Coherent states for generalized uncertainty relations as Tsallis probability amplitudes: new route to non-extensive thermostatistics

Abstract: We study coherent states associated to a generalized uncertainty principle (GUP). We separately analyze the cases of positive and negative deformation parameter $\beta$, showing that the ensuing probability distribution is a Tsallis distribution whose non-extensivity parameter $q$ is monotonically related to $\beta$. Moreover, for $\beta <0$ (corresponding to $q<1$), we reformulate the GUP in terms of a one-parameter class of Tsallis entropy-power based uncertainty relations, which are again saturated by the GUP coherent states.

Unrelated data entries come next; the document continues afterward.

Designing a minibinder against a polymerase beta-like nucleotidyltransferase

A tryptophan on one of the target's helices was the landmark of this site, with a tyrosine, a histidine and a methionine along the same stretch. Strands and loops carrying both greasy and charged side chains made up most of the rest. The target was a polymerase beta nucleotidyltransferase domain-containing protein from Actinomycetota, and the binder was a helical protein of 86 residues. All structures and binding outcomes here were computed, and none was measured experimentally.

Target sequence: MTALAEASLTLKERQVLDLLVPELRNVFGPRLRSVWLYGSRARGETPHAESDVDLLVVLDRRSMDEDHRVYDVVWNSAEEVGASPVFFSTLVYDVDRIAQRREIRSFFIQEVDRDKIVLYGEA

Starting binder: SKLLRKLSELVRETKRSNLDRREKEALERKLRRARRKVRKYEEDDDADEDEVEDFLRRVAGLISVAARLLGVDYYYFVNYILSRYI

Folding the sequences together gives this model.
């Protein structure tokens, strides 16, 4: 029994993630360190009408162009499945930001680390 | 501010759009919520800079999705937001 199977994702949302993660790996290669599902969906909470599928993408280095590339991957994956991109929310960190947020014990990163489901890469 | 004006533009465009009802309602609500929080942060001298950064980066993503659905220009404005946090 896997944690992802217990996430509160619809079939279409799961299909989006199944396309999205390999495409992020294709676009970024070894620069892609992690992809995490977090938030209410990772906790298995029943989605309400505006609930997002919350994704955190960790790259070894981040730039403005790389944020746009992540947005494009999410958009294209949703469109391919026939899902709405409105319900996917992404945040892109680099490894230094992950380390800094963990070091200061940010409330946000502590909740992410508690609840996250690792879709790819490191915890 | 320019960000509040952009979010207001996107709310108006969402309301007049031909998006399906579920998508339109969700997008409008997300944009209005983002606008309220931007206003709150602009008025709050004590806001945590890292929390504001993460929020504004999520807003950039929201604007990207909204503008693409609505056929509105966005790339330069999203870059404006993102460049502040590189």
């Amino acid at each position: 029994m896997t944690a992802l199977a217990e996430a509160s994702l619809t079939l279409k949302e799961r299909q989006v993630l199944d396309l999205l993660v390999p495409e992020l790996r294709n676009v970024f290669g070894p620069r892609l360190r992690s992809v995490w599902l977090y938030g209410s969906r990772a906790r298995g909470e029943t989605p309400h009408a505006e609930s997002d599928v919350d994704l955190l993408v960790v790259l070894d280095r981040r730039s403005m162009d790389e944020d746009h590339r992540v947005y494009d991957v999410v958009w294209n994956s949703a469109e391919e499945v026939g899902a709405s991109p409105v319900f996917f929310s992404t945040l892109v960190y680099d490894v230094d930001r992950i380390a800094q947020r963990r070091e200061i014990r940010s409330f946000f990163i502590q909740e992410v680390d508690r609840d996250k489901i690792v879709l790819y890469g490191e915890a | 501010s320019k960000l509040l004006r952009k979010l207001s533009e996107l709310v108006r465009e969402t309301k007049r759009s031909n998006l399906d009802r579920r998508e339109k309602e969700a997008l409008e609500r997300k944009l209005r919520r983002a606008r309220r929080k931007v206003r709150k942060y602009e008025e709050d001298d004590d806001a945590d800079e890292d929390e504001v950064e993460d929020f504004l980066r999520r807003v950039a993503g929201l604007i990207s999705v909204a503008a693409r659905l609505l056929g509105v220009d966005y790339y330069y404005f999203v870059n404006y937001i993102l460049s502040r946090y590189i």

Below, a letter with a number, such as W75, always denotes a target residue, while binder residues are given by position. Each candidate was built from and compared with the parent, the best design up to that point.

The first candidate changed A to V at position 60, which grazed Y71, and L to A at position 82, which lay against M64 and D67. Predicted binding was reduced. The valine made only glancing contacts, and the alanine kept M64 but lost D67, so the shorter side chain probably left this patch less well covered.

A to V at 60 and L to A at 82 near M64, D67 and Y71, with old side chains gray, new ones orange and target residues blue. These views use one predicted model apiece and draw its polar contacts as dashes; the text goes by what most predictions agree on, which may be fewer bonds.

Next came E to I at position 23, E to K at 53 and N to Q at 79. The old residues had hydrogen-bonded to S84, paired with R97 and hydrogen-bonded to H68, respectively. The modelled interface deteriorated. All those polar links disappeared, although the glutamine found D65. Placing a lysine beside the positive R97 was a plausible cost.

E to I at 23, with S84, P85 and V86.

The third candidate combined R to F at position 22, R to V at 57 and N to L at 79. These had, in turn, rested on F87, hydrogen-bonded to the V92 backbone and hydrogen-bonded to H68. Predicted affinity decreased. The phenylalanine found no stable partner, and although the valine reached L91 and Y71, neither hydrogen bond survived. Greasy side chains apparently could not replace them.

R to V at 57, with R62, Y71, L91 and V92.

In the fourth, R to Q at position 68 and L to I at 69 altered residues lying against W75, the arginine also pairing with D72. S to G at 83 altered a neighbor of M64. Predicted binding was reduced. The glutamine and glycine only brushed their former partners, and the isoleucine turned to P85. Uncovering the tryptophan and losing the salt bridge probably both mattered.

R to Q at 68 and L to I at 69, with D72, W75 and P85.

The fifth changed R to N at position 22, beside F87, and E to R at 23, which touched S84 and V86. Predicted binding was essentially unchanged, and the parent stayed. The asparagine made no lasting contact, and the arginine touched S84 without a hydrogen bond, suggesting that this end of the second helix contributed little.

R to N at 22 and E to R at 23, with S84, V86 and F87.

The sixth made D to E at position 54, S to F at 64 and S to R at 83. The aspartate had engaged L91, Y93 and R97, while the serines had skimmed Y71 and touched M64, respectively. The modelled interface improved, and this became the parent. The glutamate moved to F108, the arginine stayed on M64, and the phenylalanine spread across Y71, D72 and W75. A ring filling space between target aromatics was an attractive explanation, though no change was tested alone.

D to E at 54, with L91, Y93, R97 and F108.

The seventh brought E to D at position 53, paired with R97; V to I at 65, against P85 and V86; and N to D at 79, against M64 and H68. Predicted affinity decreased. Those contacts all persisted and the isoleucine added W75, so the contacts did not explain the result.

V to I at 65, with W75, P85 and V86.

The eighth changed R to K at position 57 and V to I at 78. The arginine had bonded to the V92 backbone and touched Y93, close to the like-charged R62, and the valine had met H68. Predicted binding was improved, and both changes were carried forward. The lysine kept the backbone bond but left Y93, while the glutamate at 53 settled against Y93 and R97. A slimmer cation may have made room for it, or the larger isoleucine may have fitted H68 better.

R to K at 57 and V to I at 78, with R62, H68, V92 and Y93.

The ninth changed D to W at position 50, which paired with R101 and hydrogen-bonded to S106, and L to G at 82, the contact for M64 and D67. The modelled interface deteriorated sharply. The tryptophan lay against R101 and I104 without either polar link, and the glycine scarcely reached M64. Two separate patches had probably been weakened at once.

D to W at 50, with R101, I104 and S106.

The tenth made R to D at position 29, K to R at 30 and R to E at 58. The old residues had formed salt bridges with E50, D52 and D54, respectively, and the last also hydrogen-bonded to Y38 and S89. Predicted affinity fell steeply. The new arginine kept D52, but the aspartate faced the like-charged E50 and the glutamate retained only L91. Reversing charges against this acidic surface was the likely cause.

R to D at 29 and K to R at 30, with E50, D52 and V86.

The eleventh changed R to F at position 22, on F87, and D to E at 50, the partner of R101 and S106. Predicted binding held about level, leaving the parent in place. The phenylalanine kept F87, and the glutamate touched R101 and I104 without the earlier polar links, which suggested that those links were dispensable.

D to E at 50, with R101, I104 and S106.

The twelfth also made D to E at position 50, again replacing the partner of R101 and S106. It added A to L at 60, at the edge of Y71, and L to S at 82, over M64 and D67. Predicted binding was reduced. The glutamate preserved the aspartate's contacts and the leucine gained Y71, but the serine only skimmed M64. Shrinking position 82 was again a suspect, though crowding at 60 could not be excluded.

We argue that this combination of coherent states with Tsallis entropy offers a natural conceptual framework allowing to study quasi-classical regime of GUP in terms of non-extensive thermodynamics. We substantiate our claim by discussing generalization of Verlinde's entropic force and ensuing implications in the late-inflation epoch. Corresponding dependence of the $\beta$ parameter on cosmological time is derived for the reheating epoch. The obtained $\beta$ is consistent with values predicted by both string-theory models and the naturalness principle. Further salient issues, including derivation of new $\beta$-dependent expressions for the lowest possible value of the spin and Immirzi parameter in Loop Quantum Gravity, and connection of our proposal with the Magueijo--Smolin doubly special relativity are also discussed. This article provides a more extended and comprehensive treatment of our recent letter [Phys. Rev. D 105, L121501 (2022)].